О’Брайн бросил быстрый взгляд в зеркальце, чтобы увидеть своего чудаковатого пассажира, затем снова стал смотреть на дорогу. Машину он вел очень уверенно.
— Сколько нам ехать? — спросил Бэрридж.
— При нормальной погоде минут двадцать, а теперь около часа, дорога сильно размыта.
— Целый час! — воскликнул Мейн так, словно в течение этого часа ему предстояло подвергаться всем мукам ада.
«Неужели он будет ворчать всю дорогу?» — подумал Бэрридж. — «Что бы ему помолчать хоть немного!»
Поняв, что Мейн не намерен молчать, Бэрридж сделал спасительный ход и навел разговор на медицинские темы, после чего обрел утраченное было спокойствие: Мейн клюнул на приманку и с увлечением начал обсуждать затронутую проблему, попутно понося всех коллег, которые имели к ней хоть малейшее отношение, и отвлекся от этого достойного занятия лишь один раз, когда машину сильно тряхнуло.

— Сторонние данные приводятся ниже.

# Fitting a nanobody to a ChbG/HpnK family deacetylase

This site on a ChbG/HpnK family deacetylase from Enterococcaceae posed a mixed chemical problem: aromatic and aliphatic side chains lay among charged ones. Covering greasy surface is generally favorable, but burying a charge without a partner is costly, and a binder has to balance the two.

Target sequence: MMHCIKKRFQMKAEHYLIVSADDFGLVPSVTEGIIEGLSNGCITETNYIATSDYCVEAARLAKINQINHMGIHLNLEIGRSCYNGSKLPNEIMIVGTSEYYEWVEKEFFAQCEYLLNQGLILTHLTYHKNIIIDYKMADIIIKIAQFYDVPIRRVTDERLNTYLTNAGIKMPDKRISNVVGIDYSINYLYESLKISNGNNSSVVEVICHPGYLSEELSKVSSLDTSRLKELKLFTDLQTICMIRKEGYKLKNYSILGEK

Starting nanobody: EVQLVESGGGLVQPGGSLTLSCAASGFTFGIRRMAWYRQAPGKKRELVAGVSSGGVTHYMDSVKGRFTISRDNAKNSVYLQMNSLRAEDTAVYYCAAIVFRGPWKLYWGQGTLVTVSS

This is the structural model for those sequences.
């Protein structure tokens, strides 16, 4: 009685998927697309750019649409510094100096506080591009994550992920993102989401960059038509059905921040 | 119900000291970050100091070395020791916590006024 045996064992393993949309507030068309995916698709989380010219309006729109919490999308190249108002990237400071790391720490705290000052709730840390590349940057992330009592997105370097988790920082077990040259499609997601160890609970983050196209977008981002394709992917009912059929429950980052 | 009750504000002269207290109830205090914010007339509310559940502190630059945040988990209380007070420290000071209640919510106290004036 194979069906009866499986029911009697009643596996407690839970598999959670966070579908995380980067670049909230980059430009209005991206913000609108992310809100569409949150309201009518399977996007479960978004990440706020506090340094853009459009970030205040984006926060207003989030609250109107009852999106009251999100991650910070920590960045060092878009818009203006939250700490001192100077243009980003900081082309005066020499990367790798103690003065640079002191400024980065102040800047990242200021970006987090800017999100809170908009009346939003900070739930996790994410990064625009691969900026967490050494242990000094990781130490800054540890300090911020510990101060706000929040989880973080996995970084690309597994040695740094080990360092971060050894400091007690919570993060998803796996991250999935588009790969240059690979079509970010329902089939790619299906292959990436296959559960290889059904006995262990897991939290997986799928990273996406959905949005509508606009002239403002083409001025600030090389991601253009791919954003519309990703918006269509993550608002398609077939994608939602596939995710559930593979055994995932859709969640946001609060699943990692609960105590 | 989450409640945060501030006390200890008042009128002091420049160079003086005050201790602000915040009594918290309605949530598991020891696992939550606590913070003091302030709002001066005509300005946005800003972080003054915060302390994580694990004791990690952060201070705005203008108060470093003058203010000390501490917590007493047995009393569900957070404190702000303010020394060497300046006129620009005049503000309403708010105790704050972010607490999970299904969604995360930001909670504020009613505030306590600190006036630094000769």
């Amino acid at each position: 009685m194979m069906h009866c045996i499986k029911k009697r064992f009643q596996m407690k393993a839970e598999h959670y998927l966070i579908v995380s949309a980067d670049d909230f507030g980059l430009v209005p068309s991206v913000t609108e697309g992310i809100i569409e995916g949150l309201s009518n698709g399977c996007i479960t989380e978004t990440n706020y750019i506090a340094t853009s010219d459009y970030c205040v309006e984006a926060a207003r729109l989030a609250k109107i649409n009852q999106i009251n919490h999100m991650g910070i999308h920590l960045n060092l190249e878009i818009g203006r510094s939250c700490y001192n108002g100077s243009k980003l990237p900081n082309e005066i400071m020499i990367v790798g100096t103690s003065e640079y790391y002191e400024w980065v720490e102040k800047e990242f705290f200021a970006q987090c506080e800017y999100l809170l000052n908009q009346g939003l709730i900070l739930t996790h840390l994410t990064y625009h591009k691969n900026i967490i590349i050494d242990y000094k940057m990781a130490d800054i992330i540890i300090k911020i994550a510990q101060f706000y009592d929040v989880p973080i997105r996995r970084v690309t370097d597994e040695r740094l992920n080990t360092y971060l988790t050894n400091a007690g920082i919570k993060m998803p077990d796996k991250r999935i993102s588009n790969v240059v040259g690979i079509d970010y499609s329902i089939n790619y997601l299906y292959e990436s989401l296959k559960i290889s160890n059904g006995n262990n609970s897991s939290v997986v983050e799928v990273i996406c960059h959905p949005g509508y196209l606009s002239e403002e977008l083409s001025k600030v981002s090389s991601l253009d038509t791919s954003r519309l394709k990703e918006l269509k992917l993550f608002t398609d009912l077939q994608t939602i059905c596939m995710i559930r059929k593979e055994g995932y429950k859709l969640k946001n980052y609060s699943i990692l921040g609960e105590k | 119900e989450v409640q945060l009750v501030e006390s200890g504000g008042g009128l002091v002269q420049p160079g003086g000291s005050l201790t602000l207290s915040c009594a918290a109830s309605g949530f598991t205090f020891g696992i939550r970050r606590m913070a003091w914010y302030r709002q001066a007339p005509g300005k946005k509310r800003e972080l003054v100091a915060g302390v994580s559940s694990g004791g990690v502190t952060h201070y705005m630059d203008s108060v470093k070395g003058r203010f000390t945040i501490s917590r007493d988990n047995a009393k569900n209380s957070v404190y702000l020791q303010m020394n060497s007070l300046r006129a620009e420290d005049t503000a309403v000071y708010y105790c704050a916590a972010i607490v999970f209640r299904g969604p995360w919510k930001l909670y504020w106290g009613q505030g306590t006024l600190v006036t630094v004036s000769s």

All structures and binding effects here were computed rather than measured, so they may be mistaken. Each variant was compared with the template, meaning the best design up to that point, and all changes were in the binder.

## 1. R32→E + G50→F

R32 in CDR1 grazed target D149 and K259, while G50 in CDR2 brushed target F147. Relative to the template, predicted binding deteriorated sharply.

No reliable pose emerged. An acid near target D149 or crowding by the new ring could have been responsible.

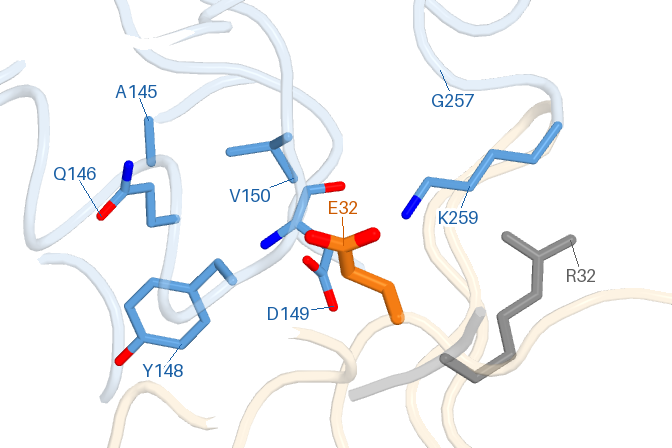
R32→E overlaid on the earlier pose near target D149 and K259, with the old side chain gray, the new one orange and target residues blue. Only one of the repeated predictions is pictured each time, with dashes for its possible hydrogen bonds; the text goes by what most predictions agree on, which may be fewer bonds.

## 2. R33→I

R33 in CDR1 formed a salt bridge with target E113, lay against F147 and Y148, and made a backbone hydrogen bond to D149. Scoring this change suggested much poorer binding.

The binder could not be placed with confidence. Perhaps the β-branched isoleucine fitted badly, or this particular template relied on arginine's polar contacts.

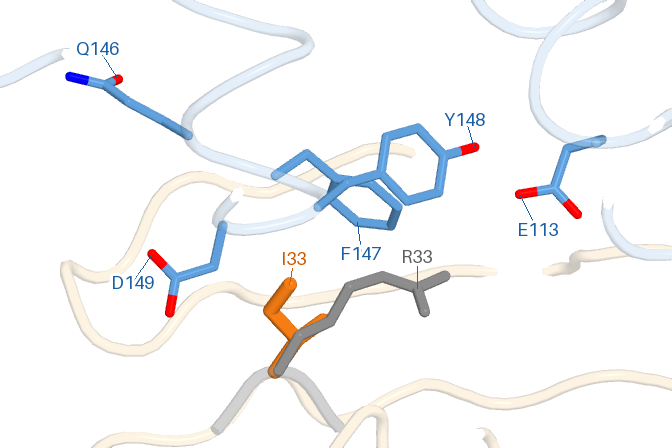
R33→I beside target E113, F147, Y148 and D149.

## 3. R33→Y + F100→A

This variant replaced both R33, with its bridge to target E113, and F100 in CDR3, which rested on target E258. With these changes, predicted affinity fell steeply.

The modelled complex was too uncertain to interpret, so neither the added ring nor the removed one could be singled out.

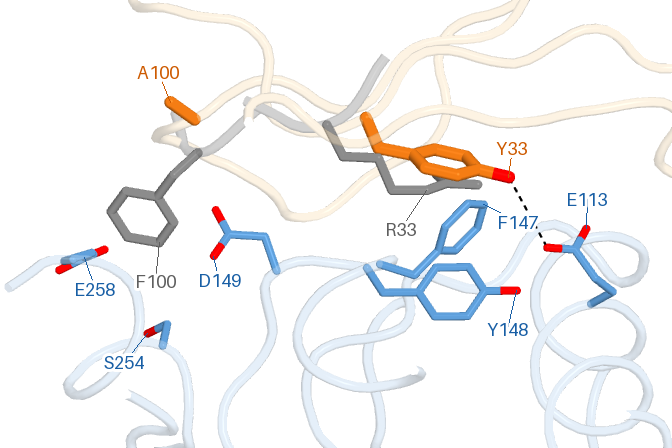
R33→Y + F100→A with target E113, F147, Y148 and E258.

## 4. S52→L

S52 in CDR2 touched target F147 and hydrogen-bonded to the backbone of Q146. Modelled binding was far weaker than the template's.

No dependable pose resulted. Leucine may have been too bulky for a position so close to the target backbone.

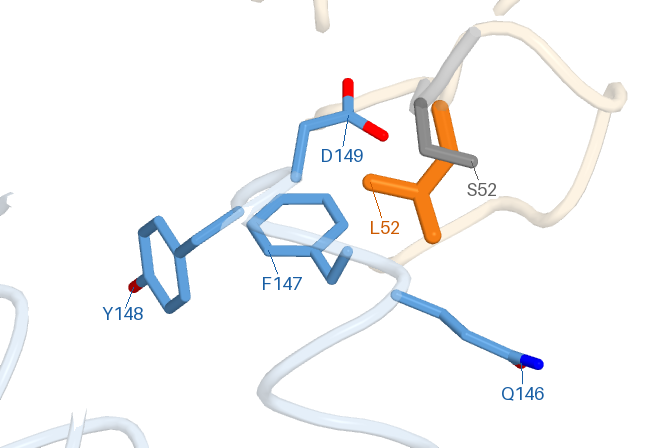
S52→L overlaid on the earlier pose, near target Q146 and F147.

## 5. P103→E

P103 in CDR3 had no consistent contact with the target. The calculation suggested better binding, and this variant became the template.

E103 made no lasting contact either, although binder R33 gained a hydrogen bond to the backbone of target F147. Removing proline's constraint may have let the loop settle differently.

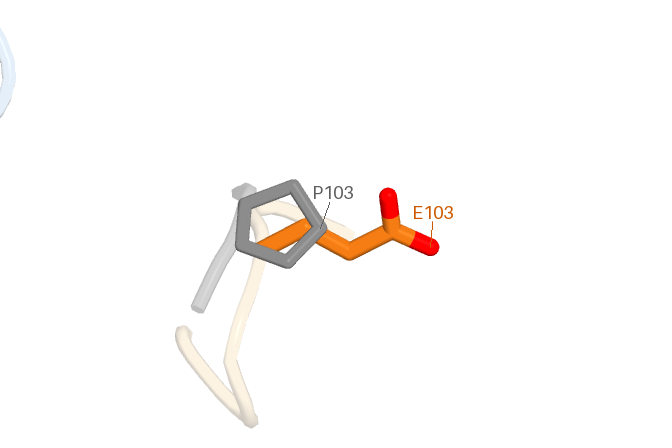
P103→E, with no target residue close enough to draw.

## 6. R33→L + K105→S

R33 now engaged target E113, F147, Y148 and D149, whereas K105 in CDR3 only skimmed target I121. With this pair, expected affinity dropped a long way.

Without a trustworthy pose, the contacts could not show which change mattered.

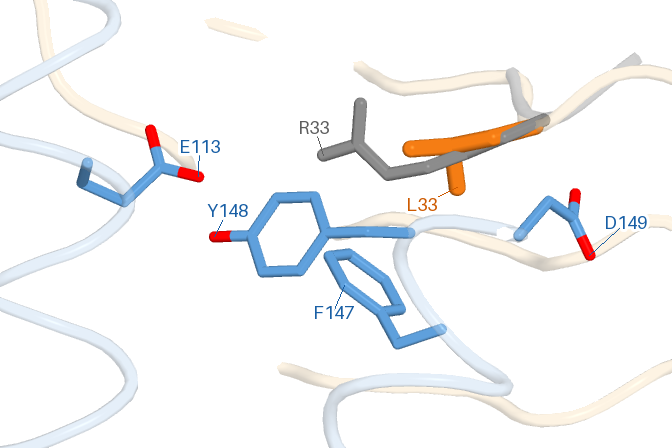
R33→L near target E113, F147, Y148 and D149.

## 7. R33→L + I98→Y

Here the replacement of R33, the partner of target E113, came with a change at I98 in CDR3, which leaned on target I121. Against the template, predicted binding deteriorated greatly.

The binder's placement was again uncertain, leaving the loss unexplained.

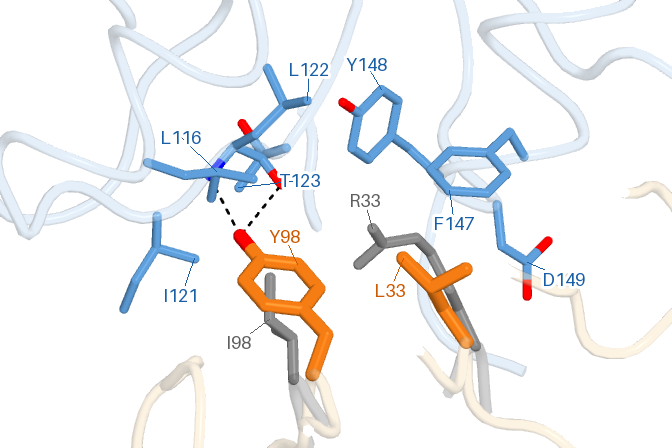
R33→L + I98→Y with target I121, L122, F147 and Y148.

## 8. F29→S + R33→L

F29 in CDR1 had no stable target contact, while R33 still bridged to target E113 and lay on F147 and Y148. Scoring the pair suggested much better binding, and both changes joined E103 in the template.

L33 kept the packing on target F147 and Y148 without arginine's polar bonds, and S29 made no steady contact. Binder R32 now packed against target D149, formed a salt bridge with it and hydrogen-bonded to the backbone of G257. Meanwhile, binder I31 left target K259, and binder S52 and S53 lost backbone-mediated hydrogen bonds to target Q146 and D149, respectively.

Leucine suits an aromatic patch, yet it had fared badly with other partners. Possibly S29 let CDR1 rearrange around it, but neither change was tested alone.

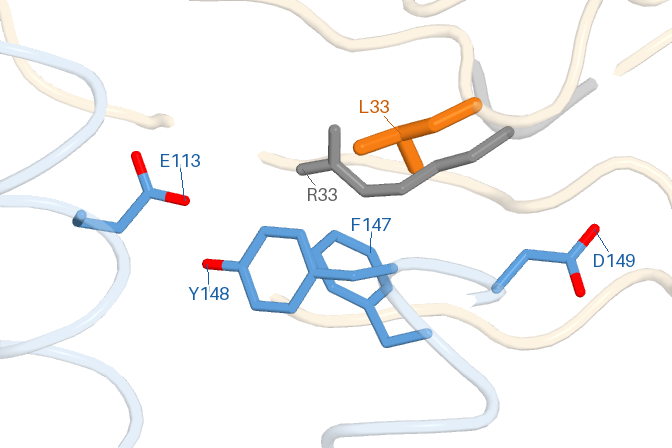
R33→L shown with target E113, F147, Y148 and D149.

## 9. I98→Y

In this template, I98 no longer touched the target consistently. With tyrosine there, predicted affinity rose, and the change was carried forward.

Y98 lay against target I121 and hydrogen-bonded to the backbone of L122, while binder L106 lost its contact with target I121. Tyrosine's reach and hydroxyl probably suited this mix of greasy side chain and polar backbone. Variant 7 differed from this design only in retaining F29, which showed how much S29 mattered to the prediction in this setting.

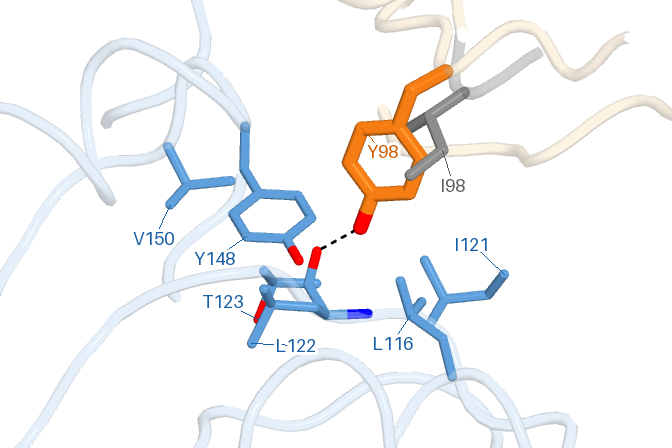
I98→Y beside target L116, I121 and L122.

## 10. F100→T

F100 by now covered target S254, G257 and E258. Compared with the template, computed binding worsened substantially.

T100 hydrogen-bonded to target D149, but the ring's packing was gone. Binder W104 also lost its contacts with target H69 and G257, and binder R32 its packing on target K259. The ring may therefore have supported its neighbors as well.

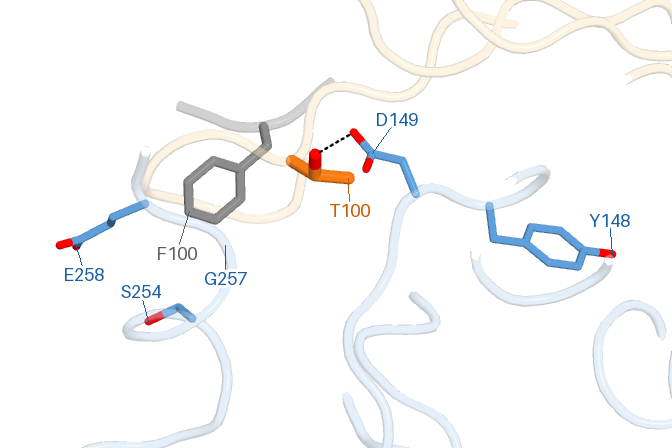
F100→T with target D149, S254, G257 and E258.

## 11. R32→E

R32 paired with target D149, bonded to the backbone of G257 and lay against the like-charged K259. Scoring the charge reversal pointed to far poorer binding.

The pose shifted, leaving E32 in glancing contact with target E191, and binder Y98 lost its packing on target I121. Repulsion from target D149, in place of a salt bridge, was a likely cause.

— Уже сломалась? — живо спросил он.
Когда О’Брайн сказал, что они уже приехали, Мейн уставился на него с удивлением и недоверием, словно подозревая, что его обманывают самым гнусным образом.
— Да-а? — протянул он. — Приехали?
О’Брайн вышел из машины и открыл заднюю дверцу.
— Прошу вас.
— А дождь идет все сильнее, — с удовлетворением заметил Мейн. — Не забудьте мой саквояж. Зонт я возьму сам.
Их ждали — дверь распахнулась раньше, чем они подошли. Один лакей забрал мокрые вещи, а другой проводил их в приготовленные комнаты. Мейн был настроен поворчать еще, но не нашел к чему придраться. Было двенадцать часов ночи.
— Мистер Крайтон уже лег? — спросил О’Брайн у горничной.